**THE PROBLEM**
In the entries that follow, the first line to write out is the one containing "Leu73Pro, with the", and the last is the one containing "## Mutant 6". Reproduce that stretch exactly, with nothing before or after it.
── DATASET RECORDS ──
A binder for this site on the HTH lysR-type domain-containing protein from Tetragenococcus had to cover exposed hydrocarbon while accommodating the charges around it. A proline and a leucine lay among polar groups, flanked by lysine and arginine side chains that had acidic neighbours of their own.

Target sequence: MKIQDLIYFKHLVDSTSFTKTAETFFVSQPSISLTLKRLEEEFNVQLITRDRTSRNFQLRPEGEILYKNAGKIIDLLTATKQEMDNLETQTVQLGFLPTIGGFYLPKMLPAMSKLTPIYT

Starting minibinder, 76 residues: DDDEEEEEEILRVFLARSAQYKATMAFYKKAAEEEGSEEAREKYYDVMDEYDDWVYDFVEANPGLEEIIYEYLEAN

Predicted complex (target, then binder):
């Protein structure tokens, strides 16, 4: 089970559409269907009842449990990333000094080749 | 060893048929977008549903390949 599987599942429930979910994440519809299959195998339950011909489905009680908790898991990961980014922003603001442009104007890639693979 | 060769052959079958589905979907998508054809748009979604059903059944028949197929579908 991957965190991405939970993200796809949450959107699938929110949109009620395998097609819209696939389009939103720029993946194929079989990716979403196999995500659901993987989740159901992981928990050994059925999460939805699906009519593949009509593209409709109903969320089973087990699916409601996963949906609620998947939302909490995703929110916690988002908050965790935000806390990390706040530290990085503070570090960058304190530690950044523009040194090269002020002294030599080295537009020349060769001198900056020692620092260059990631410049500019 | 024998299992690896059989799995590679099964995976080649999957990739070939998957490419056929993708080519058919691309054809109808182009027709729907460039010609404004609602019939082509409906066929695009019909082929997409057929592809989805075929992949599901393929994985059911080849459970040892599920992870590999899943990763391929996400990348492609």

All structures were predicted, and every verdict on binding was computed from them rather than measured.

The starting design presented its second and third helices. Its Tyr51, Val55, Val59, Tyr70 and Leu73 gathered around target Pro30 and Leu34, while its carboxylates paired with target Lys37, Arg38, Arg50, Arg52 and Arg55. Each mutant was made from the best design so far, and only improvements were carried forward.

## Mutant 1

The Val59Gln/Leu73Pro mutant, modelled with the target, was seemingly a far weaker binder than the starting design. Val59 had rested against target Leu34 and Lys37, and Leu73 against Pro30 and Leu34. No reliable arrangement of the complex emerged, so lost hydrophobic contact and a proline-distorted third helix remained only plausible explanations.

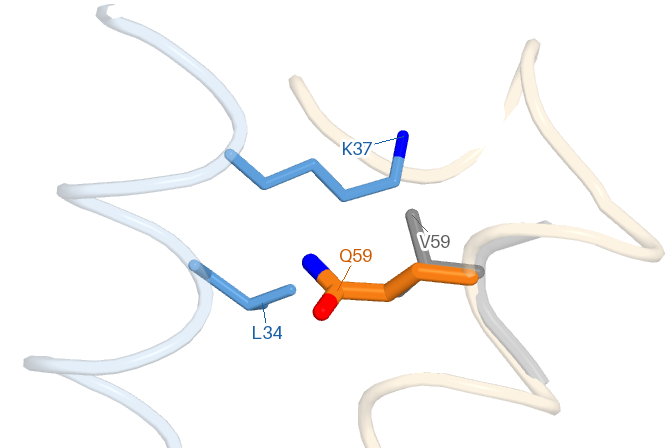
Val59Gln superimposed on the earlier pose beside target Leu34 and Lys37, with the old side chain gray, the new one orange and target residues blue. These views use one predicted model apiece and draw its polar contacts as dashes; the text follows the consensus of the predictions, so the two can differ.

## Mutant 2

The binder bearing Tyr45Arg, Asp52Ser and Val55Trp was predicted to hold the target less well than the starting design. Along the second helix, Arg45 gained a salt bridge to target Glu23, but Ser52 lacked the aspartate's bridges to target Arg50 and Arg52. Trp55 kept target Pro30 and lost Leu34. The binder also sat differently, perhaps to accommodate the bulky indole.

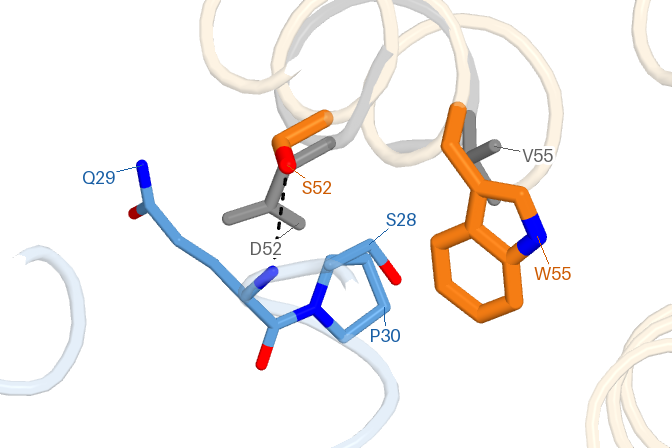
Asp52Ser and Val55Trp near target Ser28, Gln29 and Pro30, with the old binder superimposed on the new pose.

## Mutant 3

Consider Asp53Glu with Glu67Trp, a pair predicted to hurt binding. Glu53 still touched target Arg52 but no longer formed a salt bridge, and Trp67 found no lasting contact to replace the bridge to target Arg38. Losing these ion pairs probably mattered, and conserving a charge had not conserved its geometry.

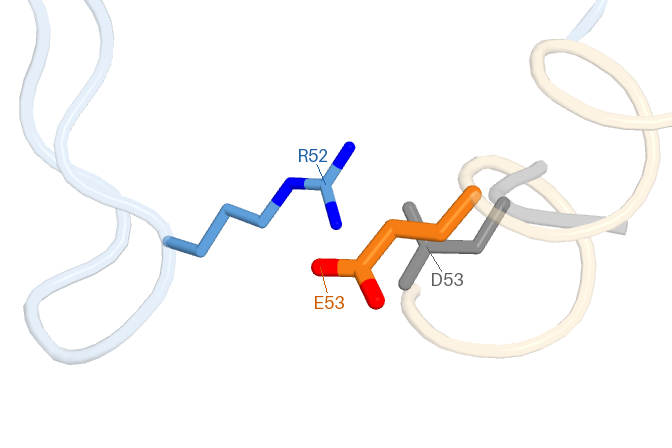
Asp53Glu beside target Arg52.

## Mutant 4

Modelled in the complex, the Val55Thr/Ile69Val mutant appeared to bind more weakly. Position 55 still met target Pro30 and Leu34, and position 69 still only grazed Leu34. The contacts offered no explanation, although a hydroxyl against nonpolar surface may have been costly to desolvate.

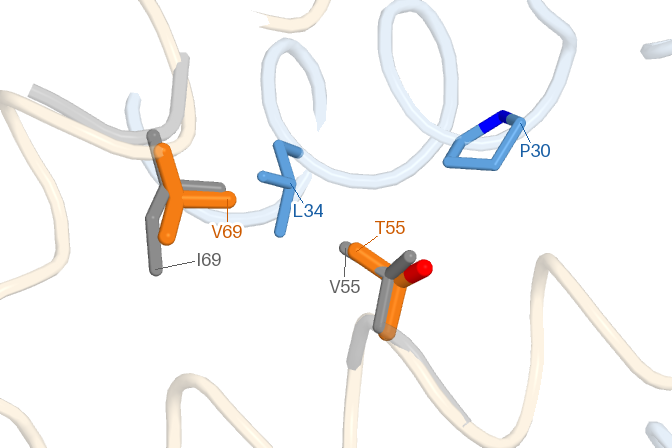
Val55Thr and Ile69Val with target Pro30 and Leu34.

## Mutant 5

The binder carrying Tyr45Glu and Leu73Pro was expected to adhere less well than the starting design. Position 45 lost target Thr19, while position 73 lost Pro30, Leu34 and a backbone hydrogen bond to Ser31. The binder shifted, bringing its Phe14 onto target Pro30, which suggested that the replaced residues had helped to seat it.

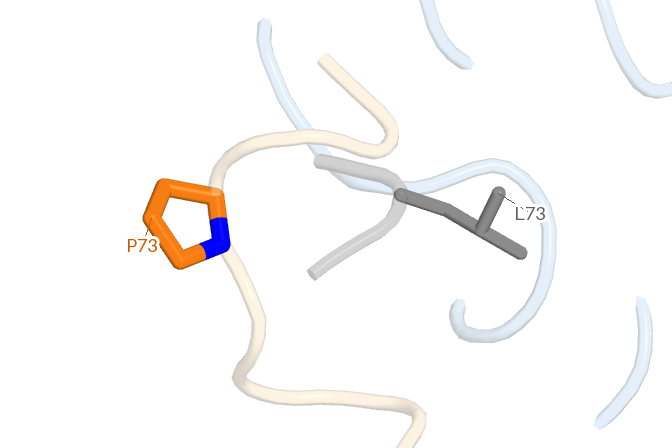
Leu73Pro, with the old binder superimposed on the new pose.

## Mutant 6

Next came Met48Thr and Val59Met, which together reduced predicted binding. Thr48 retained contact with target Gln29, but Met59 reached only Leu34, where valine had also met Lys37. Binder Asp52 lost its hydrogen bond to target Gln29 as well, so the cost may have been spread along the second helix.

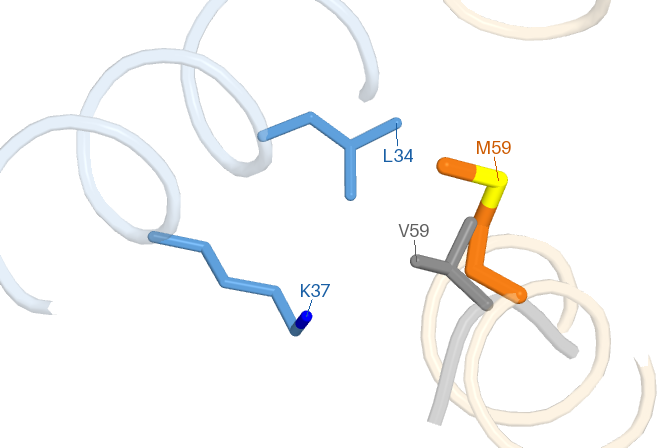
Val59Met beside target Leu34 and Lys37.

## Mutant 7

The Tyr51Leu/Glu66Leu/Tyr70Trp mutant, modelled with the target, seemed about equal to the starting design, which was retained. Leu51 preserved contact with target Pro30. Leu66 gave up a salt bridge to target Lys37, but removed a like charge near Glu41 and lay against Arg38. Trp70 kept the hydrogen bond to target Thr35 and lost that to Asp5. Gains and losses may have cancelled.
───
**TASK RESPONSE**
Leu73Pro, with the old binder superimposed on the new pose.

## Mutant 6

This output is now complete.